A March poll by Probolsky Research found that 44.5% of Latino voters surveyed would vote to recall Newsom. Only 41% said they would reject the recall, compared with 49% of white voters, 49% of Asian voters, and 72% of Black voters.
Since Latinos represent almost one-third of eligible California voters, we are the pin that holds the Newsom grenade together. And while I personally oppose the recall, I can see Latinos going either way if recall opponents and proponents are smart enough to speak our language — and it ain’t español or even Quechua.
While most folks suffered last year, few were hit harder than Latinos. We were inordinately slammed with COVID-19 cases and deaths. Economic shutdowns gutted our pocketbooks; school closures affected our kids, who make up more than half of schoolchildren in California public schools.
The public and symbolic face of all this is Newsom, for better or worse. He already wasn’t going to join our pantheon of political heroes like JFK or even Obama. Even the most fresa (frou-frou) of Latinos I know think of him as an elitist who thinks a bit too much of himself. His dinner at the muy fancy French Laundry sealed this thought. If he had instead celebrated his birthday party with a massive burrito at El Castellito in San Francisco’s Mission District, we’d be his fiercest defenders.
Recall proponents understand this latent Latino antipathy better than Democrats. That’s why they’re already portraying Newsom’s actions over the past year as a specific betrayal of Latinos.
“The Latino community has been devastated by this governor’s incompetence,” California Republican Party Chair Jessica Milan Patterson told the Sacramento Bee. “Latinos are fed up with empty words and double standards.”
They’re going to hit this message again and again — ironic considering many of its candidates have won elections by portraying Latinos as leeches. But all that recall opponents have done to try and counter this messaging so far is to claim that QAnon and Proud Boys are the main drivers behind the recall. The strategy only works so much before Latinos start to ask for a more substantive argument.

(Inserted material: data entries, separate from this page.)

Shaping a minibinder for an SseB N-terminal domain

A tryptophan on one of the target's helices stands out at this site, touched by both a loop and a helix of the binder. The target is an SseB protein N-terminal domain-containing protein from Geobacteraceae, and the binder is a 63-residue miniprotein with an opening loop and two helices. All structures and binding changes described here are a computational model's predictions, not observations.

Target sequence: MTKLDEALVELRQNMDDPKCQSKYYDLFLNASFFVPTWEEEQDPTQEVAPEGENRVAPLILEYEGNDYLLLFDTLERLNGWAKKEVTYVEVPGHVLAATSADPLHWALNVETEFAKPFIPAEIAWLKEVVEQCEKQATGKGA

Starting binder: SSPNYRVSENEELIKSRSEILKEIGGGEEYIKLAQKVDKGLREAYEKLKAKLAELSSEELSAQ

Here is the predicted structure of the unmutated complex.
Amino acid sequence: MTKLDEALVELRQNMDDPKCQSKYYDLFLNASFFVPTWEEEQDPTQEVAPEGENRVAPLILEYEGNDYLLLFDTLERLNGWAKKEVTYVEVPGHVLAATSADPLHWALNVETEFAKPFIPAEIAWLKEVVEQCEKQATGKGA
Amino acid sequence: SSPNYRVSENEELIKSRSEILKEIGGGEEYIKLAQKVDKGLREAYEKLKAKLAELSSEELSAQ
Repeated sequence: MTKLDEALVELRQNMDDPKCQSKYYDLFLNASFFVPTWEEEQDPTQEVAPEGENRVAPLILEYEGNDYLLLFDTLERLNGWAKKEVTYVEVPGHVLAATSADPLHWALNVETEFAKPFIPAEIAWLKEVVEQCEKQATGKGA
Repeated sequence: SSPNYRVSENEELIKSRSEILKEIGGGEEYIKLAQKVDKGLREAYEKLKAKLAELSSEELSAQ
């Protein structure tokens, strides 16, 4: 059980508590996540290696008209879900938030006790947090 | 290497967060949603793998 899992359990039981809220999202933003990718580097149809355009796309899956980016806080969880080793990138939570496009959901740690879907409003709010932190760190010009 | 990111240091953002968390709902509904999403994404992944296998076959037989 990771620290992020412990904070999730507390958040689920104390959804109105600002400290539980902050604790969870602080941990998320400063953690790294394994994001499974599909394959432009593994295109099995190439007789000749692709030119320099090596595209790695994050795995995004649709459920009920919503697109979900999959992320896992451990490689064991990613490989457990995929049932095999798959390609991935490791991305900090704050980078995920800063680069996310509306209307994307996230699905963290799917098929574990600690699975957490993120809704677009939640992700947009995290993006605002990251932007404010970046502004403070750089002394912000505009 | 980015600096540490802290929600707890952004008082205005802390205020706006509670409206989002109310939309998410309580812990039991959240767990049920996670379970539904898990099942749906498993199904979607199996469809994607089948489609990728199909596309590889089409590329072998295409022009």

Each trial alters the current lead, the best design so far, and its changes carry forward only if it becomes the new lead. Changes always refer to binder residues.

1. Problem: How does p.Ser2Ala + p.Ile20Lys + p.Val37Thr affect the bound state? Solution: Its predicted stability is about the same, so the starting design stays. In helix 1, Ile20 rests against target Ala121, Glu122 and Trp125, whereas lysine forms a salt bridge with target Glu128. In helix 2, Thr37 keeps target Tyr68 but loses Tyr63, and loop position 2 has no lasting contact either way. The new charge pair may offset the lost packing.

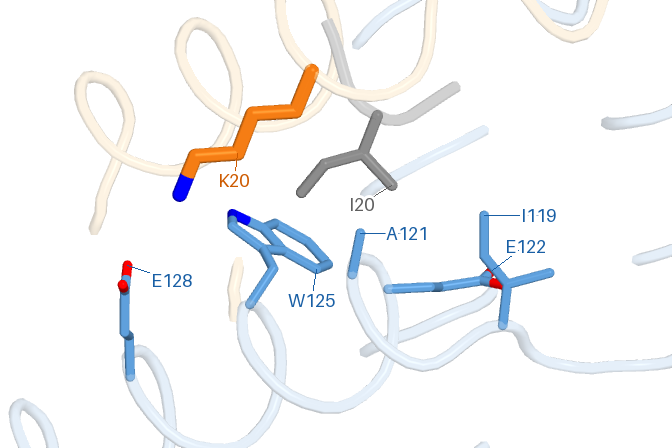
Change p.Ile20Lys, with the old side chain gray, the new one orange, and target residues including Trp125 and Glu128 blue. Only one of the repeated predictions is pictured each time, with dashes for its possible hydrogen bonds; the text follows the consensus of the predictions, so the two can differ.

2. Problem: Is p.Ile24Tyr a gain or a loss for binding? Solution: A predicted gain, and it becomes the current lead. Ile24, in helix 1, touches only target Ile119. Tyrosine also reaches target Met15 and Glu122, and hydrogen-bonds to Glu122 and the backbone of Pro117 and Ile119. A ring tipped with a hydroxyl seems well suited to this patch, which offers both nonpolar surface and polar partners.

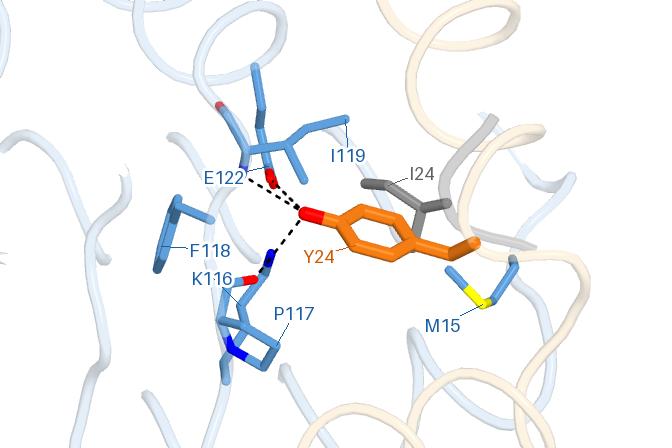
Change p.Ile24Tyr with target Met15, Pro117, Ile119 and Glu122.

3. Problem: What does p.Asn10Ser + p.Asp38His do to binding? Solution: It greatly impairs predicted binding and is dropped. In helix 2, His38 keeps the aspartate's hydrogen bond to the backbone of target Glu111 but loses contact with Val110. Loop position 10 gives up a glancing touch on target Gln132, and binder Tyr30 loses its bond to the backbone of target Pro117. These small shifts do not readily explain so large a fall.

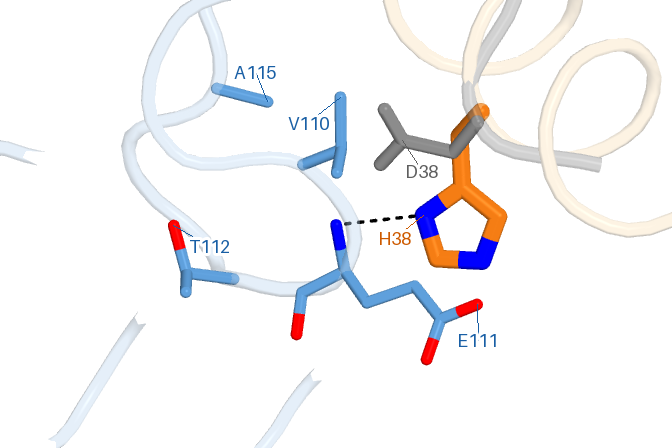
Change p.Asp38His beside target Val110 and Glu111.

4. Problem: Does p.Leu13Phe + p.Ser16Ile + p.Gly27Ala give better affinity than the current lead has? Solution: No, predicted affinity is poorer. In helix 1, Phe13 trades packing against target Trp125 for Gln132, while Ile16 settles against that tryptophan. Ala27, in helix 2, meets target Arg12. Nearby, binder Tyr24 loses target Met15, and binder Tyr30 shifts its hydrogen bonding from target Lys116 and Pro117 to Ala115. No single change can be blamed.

Democrats better be scared when that happens. For the last quarter-century, they’ve run races in California by doing little more than pointing out the xenophobia of the GOP. They haven’t had to campaign much for our votes — but the Newsom recall will expose their electoral flab and weak muscles. So Newsom’s defenders need to wake up, smell the pozole, and take this recall seriously.
Over the next couple of months, they need to make the case to Latinos that 2020 was an unforeseen aberration that only Newsom can rectify. Latinos can’t afford to take grandiose words for granted as in previous elections; we need to push to make sure promises turn into action instead of the usual desmadre.
Our marriage with Democrats has allowed the party get a supermajority in Sacramento. What has it gained us? U.S. Senator Alex Padilla, sure, but income inequality and educational attainment gaps in California plagued Latinos long before the coronavirus, became worse in the past year, and will probably be exacerbated for decades. Latinos need to scare Newsom’s camp by keeping our options open on the recall question, and show him our bill.
So how about it, Latinos? Ready to rain down some desmadre? With this recall, we have the opportunity of a generation. Let’s decide the recall, and alter both parties forever in the process. Make the Republicans repudiate hate and conspiracies forever and finally act like a legitimate party if they want us to ixnay the Gavin-ay. Force the Democrats to never take us for granted again. We are the last, best hope for either side, so let’s make them work for us like baile folklorico dancers stomping around a sombrero.
All this desmadre brings to mind another Spanish phrase that every Latino voter should think come Special Election Day: No la riegues. Don’t mess it up.